Rolling Hill Park
The Walter C. Pew Estate purchased by Lower Merion Township in 1995 for passive recreation and a nature preserve was the last and largest Township park acquisition of the 20th century. The tract in Gladwyne is significant for its lineage as three significant parcels of land that had originated from three different Welsh patent holders under William Penn: John Roberts, Robert Jones and Richard Harrison. At one time miller John Roberts held two of the three parcels. Two parcels had corners crossing Mill Creek, and on each of these the clear, rapid water supply encouraged construction of a mill.
Early Mills
Frederick Bicking built a paper mill by 1762 at the western end. This site evolved into a textile mill by the end of the 19th century. Benjamin Brooke established a forge or gun powder manufactory at the eastern end in 1794. This became a rifle factory under the Nippes family and was later converted to a wool carpet yarn mill. The enlarged mill still stands outside the park.
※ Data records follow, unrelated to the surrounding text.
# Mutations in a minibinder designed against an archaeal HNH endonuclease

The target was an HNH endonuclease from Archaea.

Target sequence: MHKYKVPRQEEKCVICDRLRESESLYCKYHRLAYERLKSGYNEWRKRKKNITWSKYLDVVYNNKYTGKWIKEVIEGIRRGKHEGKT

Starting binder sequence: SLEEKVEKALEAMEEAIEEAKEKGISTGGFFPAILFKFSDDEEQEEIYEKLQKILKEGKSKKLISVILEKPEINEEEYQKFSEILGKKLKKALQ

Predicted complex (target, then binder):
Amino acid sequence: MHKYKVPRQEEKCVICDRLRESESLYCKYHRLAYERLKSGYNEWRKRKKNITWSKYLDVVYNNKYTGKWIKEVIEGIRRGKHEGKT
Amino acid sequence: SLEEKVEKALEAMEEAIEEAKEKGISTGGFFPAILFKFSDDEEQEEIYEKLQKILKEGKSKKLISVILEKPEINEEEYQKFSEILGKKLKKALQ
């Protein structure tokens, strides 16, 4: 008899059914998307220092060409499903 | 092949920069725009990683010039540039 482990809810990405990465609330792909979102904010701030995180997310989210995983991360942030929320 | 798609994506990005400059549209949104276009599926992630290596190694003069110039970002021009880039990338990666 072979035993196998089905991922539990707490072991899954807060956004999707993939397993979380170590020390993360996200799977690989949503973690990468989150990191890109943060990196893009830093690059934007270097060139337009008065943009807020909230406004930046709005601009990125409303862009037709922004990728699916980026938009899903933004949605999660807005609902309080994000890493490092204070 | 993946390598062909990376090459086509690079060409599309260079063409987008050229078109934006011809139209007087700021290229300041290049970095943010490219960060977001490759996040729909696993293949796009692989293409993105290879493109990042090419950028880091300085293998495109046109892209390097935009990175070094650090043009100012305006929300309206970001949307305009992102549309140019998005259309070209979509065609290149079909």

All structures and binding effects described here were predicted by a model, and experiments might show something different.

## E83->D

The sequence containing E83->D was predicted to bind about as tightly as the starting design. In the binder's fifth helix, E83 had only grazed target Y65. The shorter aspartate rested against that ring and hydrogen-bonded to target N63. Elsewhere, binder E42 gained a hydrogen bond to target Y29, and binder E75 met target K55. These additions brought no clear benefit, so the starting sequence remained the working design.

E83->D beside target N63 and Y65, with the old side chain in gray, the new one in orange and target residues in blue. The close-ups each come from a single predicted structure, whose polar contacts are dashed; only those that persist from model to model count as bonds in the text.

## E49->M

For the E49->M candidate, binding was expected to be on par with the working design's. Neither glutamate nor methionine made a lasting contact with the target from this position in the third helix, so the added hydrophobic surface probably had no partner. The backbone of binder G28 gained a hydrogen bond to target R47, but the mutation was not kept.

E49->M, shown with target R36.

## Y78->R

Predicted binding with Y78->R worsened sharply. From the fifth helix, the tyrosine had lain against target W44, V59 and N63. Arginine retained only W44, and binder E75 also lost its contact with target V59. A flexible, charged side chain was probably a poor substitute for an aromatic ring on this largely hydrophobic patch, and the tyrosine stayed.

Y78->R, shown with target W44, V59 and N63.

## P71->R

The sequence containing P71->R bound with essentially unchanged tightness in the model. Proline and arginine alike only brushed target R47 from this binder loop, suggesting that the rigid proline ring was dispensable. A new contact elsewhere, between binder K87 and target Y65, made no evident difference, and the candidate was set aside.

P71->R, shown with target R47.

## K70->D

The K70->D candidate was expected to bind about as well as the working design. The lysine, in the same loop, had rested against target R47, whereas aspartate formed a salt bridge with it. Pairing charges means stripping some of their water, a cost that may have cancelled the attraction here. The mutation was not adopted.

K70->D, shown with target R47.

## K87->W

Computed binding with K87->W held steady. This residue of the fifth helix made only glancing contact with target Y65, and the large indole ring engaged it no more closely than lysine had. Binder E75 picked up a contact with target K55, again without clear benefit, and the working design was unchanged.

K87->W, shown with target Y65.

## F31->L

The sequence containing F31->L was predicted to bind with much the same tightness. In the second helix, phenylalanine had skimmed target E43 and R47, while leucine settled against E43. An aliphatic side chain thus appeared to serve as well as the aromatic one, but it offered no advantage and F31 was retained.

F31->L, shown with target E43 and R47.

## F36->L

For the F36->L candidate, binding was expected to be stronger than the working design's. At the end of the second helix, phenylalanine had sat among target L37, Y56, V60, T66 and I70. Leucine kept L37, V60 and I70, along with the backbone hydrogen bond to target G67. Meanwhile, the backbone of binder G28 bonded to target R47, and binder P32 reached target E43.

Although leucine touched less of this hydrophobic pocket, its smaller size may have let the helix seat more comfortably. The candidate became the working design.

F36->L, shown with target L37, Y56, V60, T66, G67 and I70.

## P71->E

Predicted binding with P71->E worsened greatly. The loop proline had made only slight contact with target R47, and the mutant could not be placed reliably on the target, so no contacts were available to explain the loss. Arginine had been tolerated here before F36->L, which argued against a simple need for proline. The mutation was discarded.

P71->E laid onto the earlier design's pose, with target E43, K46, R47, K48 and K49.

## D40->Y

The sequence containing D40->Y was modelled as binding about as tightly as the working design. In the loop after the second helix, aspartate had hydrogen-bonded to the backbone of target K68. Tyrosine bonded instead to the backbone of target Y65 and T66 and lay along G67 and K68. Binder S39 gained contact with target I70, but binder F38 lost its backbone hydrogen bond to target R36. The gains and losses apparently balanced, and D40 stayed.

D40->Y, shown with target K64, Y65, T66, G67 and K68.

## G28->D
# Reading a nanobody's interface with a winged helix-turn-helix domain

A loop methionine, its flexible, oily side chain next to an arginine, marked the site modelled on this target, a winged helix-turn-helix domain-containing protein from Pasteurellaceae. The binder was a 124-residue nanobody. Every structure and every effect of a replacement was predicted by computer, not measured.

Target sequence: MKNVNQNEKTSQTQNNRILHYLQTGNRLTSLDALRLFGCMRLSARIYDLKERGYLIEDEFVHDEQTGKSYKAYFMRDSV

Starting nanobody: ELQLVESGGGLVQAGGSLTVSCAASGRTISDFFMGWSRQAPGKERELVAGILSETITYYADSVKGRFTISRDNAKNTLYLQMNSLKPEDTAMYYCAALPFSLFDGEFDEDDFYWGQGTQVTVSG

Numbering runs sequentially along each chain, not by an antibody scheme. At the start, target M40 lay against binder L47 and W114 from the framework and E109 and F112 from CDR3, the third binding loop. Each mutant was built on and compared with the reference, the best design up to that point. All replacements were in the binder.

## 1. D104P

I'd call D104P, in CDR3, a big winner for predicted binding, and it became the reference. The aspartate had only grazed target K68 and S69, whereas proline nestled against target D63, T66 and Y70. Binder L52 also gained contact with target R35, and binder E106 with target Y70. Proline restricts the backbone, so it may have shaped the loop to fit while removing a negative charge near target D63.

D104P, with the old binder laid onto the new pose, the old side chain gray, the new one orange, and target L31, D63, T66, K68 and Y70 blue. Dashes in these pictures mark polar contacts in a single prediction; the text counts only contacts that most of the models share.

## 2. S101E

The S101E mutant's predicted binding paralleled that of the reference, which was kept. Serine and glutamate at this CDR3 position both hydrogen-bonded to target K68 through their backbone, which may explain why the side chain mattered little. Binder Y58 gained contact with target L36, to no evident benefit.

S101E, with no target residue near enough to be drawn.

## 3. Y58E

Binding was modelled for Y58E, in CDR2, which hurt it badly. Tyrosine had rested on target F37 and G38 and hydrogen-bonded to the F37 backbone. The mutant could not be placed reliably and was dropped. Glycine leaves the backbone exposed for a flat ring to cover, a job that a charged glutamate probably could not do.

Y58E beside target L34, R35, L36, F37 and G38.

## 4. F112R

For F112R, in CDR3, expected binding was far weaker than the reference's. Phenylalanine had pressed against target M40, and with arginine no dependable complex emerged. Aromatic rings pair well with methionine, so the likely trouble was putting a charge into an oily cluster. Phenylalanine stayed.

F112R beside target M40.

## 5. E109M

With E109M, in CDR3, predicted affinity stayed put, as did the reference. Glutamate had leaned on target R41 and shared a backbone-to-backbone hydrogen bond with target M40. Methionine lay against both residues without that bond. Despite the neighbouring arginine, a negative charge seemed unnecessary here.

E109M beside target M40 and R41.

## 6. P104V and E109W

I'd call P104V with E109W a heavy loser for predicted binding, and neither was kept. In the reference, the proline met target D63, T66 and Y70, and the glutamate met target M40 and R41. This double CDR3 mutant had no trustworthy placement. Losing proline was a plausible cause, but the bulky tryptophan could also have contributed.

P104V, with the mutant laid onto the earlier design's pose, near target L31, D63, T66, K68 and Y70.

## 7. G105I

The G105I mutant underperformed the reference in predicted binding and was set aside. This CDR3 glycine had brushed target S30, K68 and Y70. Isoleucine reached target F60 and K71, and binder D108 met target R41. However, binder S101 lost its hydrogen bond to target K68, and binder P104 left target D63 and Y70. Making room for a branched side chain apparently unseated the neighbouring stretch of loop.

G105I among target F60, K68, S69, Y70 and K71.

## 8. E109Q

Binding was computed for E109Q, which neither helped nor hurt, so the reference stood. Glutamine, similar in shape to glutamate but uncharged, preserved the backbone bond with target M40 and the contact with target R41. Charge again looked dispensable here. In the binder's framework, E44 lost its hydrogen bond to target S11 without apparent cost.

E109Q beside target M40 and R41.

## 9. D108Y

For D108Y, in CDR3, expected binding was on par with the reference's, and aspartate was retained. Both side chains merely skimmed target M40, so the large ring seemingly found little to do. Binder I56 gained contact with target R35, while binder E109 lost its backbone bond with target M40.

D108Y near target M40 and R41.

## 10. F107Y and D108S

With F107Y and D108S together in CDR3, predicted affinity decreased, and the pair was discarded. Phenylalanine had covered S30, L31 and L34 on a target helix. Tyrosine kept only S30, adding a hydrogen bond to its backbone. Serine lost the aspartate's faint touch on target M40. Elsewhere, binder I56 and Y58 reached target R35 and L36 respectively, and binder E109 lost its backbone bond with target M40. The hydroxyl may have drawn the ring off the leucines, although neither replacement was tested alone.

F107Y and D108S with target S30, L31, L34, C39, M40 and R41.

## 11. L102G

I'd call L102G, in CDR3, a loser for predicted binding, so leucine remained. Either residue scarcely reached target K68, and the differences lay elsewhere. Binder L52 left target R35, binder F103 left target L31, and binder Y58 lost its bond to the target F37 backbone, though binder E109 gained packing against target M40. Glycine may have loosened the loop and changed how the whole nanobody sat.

Above the creek on the adjoining hillside and peak, farmland was cultivated by other settlers to serve local residents or Philadelphians. These parcels served as both agricultural land and for milling industries for nearly two centuries.
Megargee’s Folly Farm
By 1852, a large agricultural tract descending from the Roberts Family was subdivided to a 43-acre parcel. In 1892, a Philadelphia industrialist and paper merchant, Irwin Megargee, developed the site as an elaborate gentleman’s dairy and horse farm called Folly Farm. It featured a caretaker’s cottage, a large stone barn, stables, macadam drives and a swimming basin. Minerva Parker Nichols, a young woman architect, redesigned the early farmhouse for Megargee, who renamed it Pen-y-Bryn (“top of the hill”).
Hagenlocher’s Purchase
When Paul C. Hagenlocher, an investment banker, purchased the farm from Megargee’s widow in 1909, he hired the architect Clyde Smythe Adam to design an elegant new stone Colonial Revival mansion for the same site. Hagenlocher continued the gentleman’s farming tradition and added then-modern concrete farm buildings that included a silo and hog barn (still extant). The stock market crash caused Hagenlocher to sell his farm and it was purchased by Walter C. Pew in 1929.
Pew’s Rolling Hill Farm
Walter Pew, grandson of the founder of Sun Oil, renamed the property Rolling Hill Farm, but he focused less on agriculture and instead expanded his land holdings to create a significant suburban estate. He added tennis courts and a swimming pool west of the house designed by the noted landscape architect Thomas Sears of Gladwyne.
By 1938, Pew had added sections of the Bicking and Nippes mill parcels along Mill Creek, land with at least four stone residences for mill workers built prior to 1850.
The Pews and their two children lived at Rolling Hill Farm until the 1950s, but by 1958 family members had left the residence unoccupied. While it was being dismantled in July 1958, a blow torch set the building in flames. The remains were demolished and the Pews never used the site again, though the caretaker continued to live in the cottage.
The Township’s Rolling Hill Park
When the property of the Pew Estate was put on the market in 1994, there was an immediate effort in the Township to acquire this special tract of open space with its remaining farm buildings and mill residences neatly bounded by Rose Glen Road and Mill Creek.
Through Montgomery County Open Space funds, a Township bond issue and contributions raised by Lower Merion Preservation Trust from the community at large, 103 acres of open space was purchased for $4.37 million and renamed Rolling Hill Park.
A Natural Refuge
Rolling Hill Park is now a cherished nature preserve and cultural resource as well as part of a National Register Historic District. The park is used to teach the history of early Quaker settlement and industry in the Township and to provide opportunities for bird watching, hiking, horseback riding, fishing and picknicking. The farm cottage built for the Megargee’s caretaker is being restored by Lower Merion Conservancy, where they will work to protect open space, historic resources and clean streams throughout the Township.